Members of the North Korean female music group Moranbong Band arrive at a hotel after concert rehearsal on December 11, 2015 in Beijing, China.
Photography by ChinaFotoPress via Getty Images
By Valentina Zarya
December 11, 2015

What do you get when you combine South Korea’s pop music with North Korean totalitarian dictatorship? The Moranbong Band, a pop group with striking similarities to a military orchestra (think: absolute structure, harmony, and national anthems).

North Korea’s version of the Spice Girls is a collective of about two dozen female musicians, each of whom wear identical Soviet-style uniforms during performances. Seeing them them on stage is like going back in time to the 80s: a time of bad hair, lots of synth, and, well, communism. Song titles include: “My Country is the Best!”, “Let’s Support Our Supreme Commander in Arms”, and “Do Prosper, Era of the Workers’ Party.”

According to the New York Times, Moranbong is a favorite of North Korea’s leader Kim Jong-un, and each member is rumored to have been handpicked by him. Now, the band is off to Beijing for a weekend of “friendship performances” meant to improve North Korea’s relations with China.

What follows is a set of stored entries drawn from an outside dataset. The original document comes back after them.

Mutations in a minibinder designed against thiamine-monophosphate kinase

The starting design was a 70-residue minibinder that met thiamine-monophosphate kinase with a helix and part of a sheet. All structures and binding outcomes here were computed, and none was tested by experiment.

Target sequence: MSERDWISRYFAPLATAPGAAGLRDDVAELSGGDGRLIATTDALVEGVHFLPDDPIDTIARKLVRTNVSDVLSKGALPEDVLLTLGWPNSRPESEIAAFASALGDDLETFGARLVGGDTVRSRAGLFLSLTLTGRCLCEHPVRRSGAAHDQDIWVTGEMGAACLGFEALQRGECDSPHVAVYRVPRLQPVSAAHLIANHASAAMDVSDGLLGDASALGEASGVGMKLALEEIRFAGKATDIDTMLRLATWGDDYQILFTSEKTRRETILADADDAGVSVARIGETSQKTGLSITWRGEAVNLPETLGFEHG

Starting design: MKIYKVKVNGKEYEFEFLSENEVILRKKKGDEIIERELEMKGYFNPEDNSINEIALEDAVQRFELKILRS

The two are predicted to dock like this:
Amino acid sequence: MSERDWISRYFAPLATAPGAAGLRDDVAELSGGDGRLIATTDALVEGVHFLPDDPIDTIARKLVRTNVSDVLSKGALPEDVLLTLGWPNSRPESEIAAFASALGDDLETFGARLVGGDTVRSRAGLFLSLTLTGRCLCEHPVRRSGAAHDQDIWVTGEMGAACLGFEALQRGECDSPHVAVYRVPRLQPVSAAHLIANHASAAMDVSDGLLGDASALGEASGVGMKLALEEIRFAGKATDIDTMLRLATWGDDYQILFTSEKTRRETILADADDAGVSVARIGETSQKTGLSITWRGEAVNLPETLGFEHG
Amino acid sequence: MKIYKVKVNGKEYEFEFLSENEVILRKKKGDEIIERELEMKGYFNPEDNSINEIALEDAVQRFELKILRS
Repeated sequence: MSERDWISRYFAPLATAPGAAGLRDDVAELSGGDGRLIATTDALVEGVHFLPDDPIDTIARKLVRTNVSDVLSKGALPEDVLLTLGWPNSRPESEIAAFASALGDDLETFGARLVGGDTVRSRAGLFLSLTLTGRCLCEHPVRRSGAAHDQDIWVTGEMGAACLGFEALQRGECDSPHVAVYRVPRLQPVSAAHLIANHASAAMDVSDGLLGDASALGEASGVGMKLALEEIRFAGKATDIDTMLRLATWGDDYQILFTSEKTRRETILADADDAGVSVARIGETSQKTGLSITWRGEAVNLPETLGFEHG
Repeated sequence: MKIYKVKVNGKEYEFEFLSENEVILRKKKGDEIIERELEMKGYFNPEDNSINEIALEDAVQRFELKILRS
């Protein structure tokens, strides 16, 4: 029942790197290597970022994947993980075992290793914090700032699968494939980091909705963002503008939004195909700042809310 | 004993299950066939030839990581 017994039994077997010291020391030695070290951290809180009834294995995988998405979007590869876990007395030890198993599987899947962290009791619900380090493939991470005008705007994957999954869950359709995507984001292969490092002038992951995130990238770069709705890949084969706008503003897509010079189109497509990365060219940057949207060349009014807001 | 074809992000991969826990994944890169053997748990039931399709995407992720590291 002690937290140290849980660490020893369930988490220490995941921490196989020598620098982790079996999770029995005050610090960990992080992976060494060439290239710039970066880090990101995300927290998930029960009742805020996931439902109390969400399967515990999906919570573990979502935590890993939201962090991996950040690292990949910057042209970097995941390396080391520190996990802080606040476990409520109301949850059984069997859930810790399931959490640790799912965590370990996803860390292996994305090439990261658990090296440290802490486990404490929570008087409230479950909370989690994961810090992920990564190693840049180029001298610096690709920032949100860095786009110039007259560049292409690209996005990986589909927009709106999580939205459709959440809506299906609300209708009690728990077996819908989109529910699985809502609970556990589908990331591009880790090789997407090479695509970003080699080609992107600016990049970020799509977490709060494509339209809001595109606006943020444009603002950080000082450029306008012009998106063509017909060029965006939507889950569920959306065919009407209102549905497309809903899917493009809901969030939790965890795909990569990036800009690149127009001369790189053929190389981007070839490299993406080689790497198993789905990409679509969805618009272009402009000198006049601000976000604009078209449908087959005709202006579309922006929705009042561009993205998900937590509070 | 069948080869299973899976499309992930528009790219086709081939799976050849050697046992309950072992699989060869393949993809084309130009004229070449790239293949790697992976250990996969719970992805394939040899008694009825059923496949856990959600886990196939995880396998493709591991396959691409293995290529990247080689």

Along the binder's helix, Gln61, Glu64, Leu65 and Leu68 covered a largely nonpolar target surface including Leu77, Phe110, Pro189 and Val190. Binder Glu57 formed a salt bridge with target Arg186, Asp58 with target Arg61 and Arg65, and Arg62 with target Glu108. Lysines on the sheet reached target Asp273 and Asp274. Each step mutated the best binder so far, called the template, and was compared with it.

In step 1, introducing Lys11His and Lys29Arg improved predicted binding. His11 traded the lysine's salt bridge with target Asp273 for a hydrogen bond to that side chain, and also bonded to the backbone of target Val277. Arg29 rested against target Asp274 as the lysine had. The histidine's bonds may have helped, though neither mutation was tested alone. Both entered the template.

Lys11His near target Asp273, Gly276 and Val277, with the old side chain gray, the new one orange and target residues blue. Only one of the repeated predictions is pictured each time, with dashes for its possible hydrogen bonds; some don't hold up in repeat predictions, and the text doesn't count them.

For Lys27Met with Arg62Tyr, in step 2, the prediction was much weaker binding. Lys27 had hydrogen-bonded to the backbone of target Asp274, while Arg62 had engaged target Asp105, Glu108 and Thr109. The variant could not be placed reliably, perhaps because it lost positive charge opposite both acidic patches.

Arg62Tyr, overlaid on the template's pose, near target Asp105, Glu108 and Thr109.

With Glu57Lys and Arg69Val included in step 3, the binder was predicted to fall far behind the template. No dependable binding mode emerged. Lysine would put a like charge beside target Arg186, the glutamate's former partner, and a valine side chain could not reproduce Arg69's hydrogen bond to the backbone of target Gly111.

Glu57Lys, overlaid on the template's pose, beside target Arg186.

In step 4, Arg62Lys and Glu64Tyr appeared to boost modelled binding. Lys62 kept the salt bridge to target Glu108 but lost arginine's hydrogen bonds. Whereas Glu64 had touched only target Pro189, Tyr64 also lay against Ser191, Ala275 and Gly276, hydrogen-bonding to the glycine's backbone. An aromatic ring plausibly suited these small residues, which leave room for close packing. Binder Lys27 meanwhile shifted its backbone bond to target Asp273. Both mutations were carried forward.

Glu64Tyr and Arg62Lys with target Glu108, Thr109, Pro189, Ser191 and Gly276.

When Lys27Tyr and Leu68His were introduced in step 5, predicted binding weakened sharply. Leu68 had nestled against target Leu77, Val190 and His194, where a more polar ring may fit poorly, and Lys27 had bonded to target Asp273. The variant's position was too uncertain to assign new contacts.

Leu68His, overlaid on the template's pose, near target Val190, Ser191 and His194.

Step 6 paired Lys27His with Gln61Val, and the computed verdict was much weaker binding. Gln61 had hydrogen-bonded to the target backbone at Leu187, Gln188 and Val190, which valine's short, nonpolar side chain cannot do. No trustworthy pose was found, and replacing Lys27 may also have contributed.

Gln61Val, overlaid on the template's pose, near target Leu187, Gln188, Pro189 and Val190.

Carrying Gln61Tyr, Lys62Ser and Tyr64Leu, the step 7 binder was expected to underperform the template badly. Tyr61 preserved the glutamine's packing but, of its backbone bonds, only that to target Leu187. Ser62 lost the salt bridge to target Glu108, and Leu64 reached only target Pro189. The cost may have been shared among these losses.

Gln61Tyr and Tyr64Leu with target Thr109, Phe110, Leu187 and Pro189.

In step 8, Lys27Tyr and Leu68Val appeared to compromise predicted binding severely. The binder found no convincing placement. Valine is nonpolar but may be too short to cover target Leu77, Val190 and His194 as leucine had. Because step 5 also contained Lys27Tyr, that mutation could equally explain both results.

The Times reports that Hua Chunying, a Foreign Ministry spokeswoman, said about the visit: “The good-will visit and performance of Democratic People’s Republic of Korea art groups in China are not within the remit of the Foreign Ministry.” However, she noted that “state-to-state exchanges and cooperation in various forms will help increase mutual understanding and friendship between the peoples.”